Govind Upadhyay; Jyoti; Minku; Gaurav Kumar Sharma; Rajesh Ghosh

doi:10.1016/j.fas.2025.01.003

A finite element analysis to assess tibial bone fracture in malleolar regions following total ankle replacement: Influences of implant designs and implant-bone interfacial conditions

Foot Ankle Surg. 2025 Jan 3:S1268-7731(25)00004-9. doi: 10.1016/j.fas.2025.01.003. Online ahead of print.

Authors

Govind Upadhyay¹, Jyoti², Minku³, Gaurav Kumar Sharma⁴, Rajesh Ghosh⁵

Affiliations

¹ Biomechanics Research Laboratory, School of Mechanical & Materials Engineering, Indian Institute of Technology Mandi, Mandi, Himachal Pradesh 175075, India. Electronic address: s22034@students.iitmandi.ac.in.
² Biomechanics Research Laboratory, School of Mechanical & Materials Engineering, Indian Institute of Technology Mandi, Mandi, Himachal Pradesh 175075, India. Electronic address: d19006@students.iitmandi.ac.in.
³ Biomechanics Research Laboratory, School of Mechanical & Materials Engineering, Indian Institute of Technology Mandi, Mandi, Himachal Pradesh 175075, India. Electronic address: minkuarora110@gmail.com.
⁴ Department of Orthopaedics, All India Institute of Medical Sciences (AIIMS), Bilaspur, Himachal Pradesh 174037, India. Electronic address: dr.gaurav.ortho@aiimsbilaspur.edu.in.
⁵ Biomechanics Research Laboratory, School of Mechanical & Materials Engineering, Indian Institute of Technology Mandi, Mandi, Himachal Pradesh 175075, India. Electronic address: rajesh@iitmandi.ac.in.

PMID: 39800580
DOI: 10.1016/j.fas.2025.01.003

Abstract

Background: Tibial bone fractures in the malleolar regions are a major concern during the early postoperative period of total ankle replacement (TAR), affecting patient outcomes such as stability and recovery. Design, placement, and anatomic misalignment of implant components can contribute to malleolar fractures. The aim of this study is to understand the influence of implant design features, including keel, peg, stem, and bar type design, and bone-implant interfacial conditions on malleolar fracture following TAR.

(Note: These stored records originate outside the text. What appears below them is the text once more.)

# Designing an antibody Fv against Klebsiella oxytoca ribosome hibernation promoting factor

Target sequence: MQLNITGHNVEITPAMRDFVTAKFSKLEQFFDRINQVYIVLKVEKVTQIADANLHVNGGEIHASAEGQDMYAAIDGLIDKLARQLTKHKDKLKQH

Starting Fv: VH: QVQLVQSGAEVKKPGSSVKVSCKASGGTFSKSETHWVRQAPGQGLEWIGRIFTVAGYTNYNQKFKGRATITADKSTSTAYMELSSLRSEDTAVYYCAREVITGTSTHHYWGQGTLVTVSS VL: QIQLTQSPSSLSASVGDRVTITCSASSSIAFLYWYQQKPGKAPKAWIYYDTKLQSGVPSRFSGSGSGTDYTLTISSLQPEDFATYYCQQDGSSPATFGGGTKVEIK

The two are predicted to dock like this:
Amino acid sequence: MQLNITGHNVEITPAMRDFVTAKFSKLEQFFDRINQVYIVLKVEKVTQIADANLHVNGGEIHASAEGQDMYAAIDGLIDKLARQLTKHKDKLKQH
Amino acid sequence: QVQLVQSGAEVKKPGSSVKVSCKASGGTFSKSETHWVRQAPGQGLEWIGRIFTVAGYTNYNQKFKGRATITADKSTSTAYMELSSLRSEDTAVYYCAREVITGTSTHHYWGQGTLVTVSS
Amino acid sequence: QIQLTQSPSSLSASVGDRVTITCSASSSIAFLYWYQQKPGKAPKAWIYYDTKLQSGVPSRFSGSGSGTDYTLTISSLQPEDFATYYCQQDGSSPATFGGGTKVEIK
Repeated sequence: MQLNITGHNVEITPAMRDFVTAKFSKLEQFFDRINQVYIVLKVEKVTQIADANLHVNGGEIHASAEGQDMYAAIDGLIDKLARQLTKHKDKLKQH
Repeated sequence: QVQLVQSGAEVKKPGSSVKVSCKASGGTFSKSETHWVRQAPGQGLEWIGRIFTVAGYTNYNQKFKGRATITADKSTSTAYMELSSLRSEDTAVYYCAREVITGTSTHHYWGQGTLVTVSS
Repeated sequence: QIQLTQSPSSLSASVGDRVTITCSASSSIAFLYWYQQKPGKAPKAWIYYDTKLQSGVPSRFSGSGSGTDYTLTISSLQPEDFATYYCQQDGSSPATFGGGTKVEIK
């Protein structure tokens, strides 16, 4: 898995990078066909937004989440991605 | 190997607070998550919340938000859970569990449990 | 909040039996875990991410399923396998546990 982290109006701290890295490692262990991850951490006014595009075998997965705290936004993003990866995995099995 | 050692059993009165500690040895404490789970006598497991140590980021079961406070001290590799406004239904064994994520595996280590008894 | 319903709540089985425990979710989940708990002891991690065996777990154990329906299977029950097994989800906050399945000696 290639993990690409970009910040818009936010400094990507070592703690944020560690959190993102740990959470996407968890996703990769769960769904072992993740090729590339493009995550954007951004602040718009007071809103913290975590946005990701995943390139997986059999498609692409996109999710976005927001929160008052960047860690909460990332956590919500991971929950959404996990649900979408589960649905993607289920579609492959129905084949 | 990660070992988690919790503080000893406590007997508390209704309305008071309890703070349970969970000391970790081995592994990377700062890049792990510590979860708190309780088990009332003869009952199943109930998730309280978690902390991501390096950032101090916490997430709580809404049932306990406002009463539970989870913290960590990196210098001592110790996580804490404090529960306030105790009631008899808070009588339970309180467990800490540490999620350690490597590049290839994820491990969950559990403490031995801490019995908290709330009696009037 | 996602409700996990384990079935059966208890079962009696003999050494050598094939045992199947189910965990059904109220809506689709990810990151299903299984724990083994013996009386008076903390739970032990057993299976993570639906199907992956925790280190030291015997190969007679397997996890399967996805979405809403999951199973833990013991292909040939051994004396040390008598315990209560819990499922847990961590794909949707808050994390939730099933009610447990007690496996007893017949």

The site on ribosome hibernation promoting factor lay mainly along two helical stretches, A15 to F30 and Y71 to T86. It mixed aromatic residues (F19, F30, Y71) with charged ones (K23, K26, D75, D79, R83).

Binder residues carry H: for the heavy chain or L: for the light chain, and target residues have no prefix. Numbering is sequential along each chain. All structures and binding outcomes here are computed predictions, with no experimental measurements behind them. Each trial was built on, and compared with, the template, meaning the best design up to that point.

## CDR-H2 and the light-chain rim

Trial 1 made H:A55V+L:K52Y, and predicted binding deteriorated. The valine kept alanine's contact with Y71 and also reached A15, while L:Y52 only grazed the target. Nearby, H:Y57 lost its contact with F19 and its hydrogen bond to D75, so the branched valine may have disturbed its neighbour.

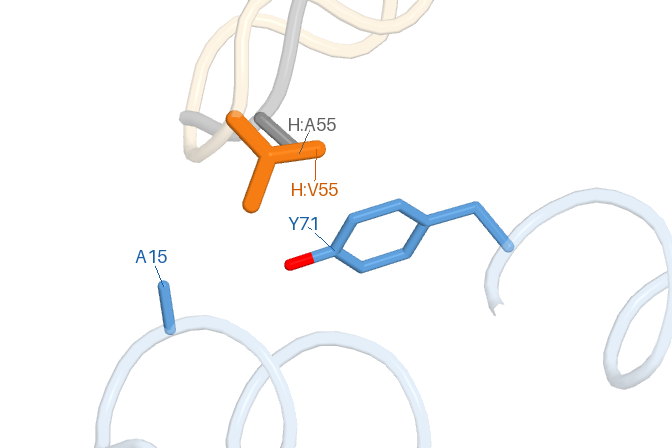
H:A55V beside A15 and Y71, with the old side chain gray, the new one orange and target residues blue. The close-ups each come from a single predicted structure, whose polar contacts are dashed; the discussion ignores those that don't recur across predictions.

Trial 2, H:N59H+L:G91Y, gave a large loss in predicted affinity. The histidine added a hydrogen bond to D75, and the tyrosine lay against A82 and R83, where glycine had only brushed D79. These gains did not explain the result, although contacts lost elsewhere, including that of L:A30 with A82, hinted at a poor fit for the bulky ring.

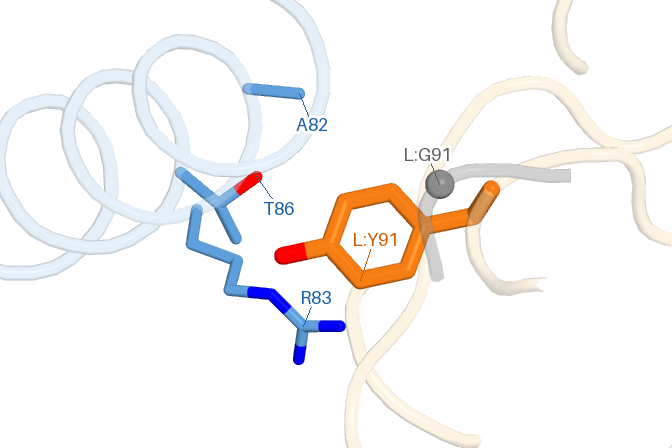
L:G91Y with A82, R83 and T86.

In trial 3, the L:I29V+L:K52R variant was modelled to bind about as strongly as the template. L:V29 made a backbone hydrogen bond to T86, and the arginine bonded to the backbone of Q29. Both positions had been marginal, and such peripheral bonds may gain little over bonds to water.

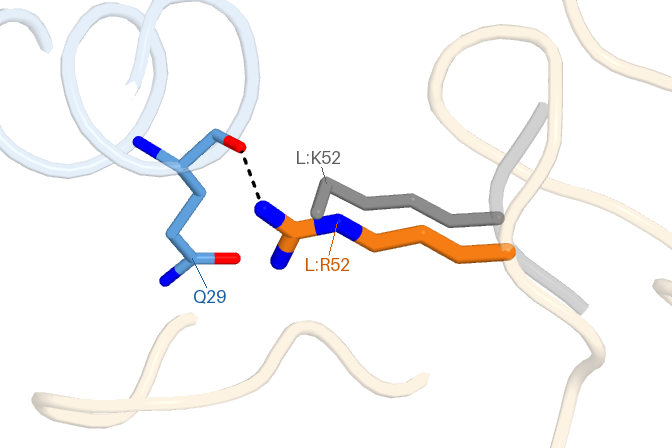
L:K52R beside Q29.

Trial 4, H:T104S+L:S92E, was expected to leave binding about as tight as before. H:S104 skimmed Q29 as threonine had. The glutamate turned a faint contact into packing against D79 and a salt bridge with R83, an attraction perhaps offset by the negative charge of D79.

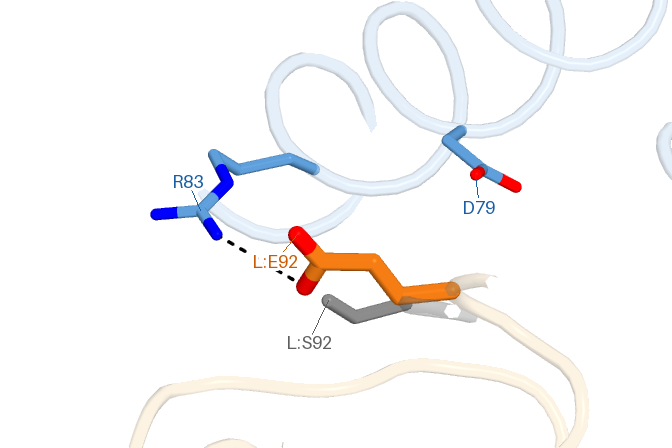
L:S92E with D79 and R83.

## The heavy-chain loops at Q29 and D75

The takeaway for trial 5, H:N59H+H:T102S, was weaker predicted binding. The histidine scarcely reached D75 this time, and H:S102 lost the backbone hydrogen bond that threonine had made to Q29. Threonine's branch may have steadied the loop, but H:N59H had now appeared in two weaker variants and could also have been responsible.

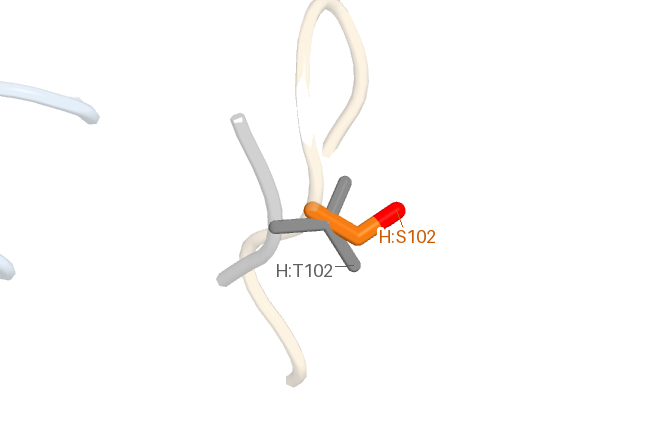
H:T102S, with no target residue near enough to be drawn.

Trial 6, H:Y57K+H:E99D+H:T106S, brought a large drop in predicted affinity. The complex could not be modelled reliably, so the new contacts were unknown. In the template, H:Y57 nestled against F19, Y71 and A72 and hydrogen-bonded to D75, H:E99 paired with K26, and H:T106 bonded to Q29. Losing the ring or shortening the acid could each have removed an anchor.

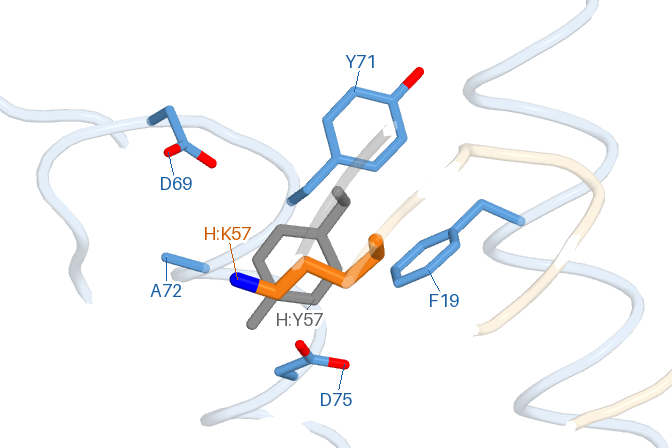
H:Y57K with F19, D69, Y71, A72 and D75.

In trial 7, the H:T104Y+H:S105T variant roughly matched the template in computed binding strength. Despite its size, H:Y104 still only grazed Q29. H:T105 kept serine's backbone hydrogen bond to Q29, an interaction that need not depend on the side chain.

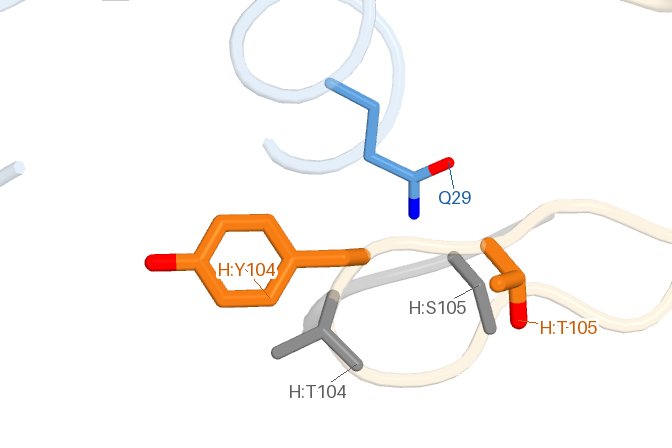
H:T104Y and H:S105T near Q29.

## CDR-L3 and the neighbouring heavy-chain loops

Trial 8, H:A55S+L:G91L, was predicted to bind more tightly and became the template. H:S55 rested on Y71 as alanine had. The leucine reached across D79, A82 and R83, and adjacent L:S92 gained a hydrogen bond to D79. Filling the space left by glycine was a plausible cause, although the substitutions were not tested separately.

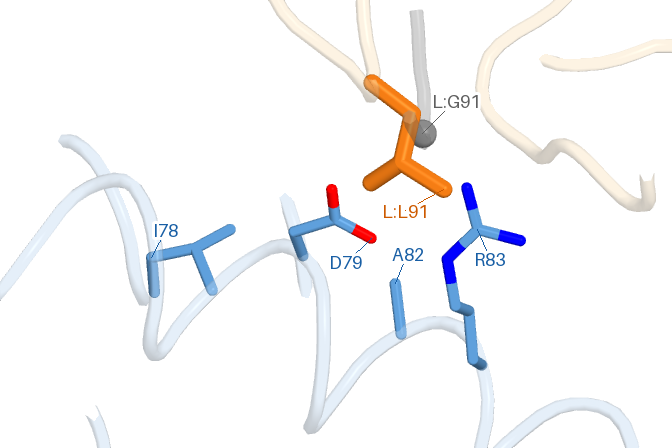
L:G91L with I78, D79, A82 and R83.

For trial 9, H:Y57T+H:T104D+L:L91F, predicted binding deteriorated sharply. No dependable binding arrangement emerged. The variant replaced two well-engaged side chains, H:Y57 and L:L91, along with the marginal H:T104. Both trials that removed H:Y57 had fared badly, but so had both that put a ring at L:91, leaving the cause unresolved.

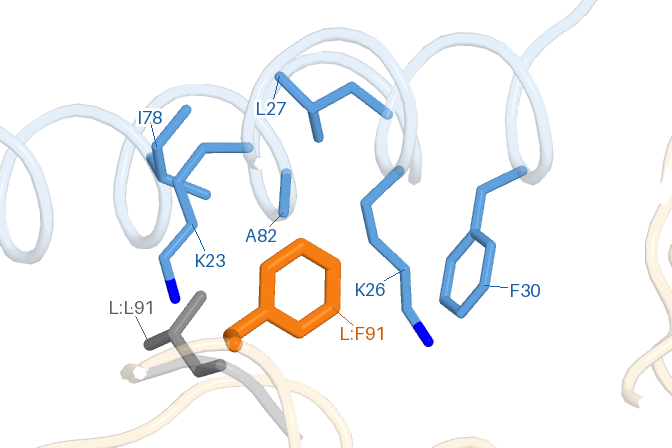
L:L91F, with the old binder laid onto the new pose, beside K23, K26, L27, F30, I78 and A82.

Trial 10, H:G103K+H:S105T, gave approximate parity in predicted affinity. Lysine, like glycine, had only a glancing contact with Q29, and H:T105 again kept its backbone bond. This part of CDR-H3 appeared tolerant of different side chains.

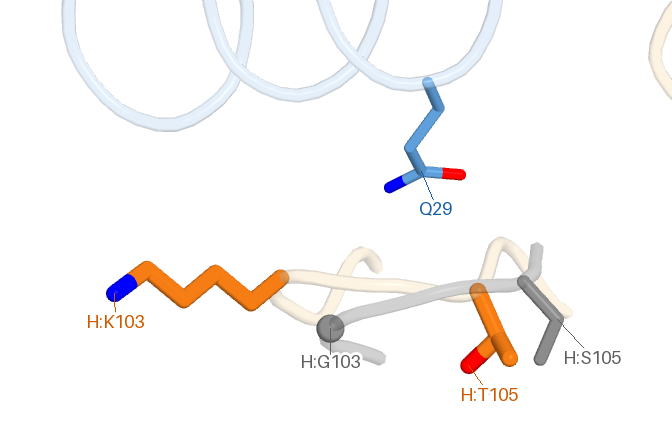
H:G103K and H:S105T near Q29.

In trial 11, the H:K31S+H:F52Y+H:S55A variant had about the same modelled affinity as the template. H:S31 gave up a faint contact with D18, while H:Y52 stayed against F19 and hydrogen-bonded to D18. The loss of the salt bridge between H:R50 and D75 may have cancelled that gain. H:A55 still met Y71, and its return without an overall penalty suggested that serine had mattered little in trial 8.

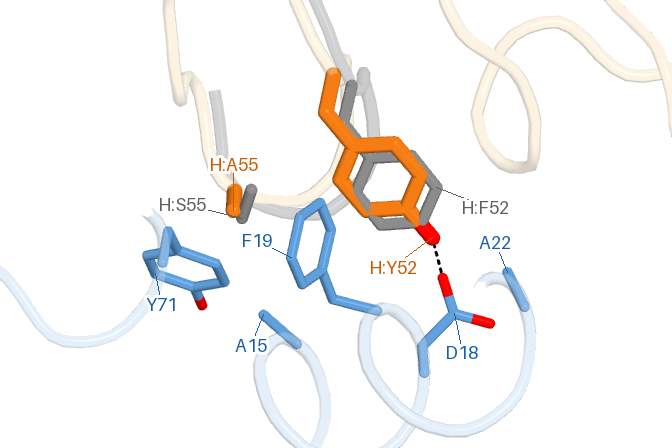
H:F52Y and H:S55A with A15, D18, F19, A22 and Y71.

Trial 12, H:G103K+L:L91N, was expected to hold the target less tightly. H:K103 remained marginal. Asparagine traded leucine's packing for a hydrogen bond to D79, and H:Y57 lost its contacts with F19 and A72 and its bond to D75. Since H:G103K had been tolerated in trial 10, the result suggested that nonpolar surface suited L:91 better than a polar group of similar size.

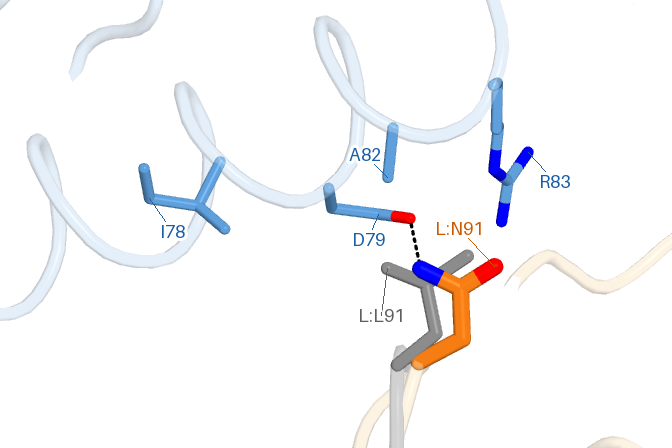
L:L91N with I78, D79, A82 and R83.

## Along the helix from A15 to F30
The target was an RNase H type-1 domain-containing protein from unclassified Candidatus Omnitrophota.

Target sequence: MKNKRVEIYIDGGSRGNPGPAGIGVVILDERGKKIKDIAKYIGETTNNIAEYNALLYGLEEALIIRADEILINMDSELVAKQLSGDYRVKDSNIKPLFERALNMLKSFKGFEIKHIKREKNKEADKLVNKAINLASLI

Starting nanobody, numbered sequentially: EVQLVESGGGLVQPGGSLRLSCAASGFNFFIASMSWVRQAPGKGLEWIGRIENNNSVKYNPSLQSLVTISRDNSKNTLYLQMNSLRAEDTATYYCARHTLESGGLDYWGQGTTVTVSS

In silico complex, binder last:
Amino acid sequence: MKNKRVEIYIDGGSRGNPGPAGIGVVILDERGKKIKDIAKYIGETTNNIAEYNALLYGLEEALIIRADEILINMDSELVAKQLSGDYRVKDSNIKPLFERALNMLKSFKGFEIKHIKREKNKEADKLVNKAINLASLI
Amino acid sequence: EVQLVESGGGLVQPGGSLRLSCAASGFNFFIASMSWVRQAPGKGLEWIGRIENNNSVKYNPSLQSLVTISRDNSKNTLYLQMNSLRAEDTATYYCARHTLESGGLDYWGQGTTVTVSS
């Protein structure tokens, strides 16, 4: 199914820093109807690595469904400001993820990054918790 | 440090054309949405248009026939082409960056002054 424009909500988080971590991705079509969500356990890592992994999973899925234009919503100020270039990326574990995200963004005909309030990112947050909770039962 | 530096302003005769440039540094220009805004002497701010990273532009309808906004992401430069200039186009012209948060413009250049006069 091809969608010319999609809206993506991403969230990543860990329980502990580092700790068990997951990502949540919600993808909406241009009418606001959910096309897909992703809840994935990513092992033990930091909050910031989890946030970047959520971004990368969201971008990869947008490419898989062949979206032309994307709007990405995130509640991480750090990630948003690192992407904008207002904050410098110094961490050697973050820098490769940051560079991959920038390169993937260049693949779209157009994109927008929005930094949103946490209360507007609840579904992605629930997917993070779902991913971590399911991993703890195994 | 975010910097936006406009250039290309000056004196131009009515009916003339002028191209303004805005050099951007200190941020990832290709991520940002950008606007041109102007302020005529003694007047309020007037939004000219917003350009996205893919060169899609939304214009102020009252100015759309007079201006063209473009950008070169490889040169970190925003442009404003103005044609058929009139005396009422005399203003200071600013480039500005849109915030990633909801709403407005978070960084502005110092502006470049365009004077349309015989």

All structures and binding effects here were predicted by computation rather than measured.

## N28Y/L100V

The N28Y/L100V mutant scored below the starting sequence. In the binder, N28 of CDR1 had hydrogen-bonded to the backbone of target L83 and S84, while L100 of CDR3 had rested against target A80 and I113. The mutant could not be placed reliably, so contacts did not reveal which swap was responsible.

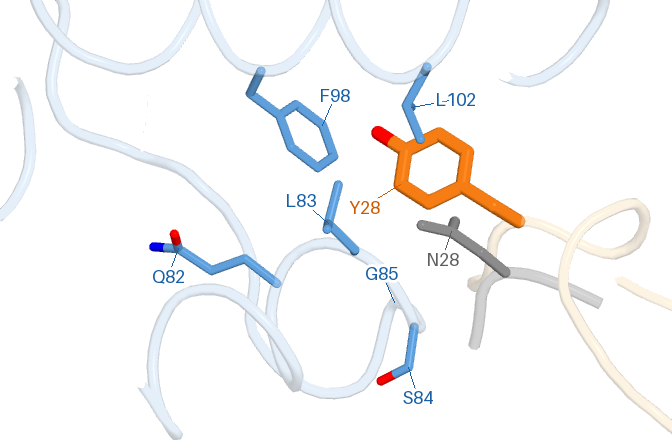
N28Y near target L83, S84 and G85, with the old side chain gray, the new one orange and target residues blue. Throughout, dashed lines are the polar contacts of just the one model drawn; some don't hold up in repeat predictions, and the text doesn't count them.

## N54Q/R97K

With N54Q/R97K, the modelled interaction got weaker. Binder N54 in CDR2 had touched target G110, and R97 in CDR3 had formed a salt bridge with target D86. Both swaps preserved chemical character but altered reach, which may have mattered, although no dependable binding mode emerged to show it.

Methods: Three-dimensional finite element (FE) models were generated for the intact and implanted tibia bone using computer tomography (CT) scan data. In the present study, both bonded (fully osseointegration) and debonded (non-osseointegration) implant-bone interface conditions were considered. The proximal part of the tibia was fixed. Finite element models of the intact and implanted tibia were solved for three distinct loading situations that correspond to three ankle positions throughout the gait cycle (GC). The influences of implant design and implant-bone interface conditions on malleolar fracture were examined by evaluating stress distribution in tibia bone post-implantation.

Results: Finite element (FE) analysis revealed that for the medial region, the tibia bone stress elevated to 10 MPa for the medial keel type design, indicating a possible fracture along the medial region. The risk of a medial malleolar fracture is highest for the medial keel type implant design compared to other designs. The bars, central keel, and stem type TAR implant designs also elevate stress on both the medial and lateral regions of the tibia bone. In the case of fully osseointegrated implant-bone interface conditions, the stress is slightly higher than in the case of non-osseointegrated implant-bone interfacial conditions.

Conclusion: The study highlights the potential influence of specific implant designs on malleolar fracture. The current findings are crucial for designing new implants to mitigate tibial bone fracture risks and improve TAR outcomes.

Keywords: Bone fracture; Bone stress; Finite element analysis; Implant design; Total ankle replacement.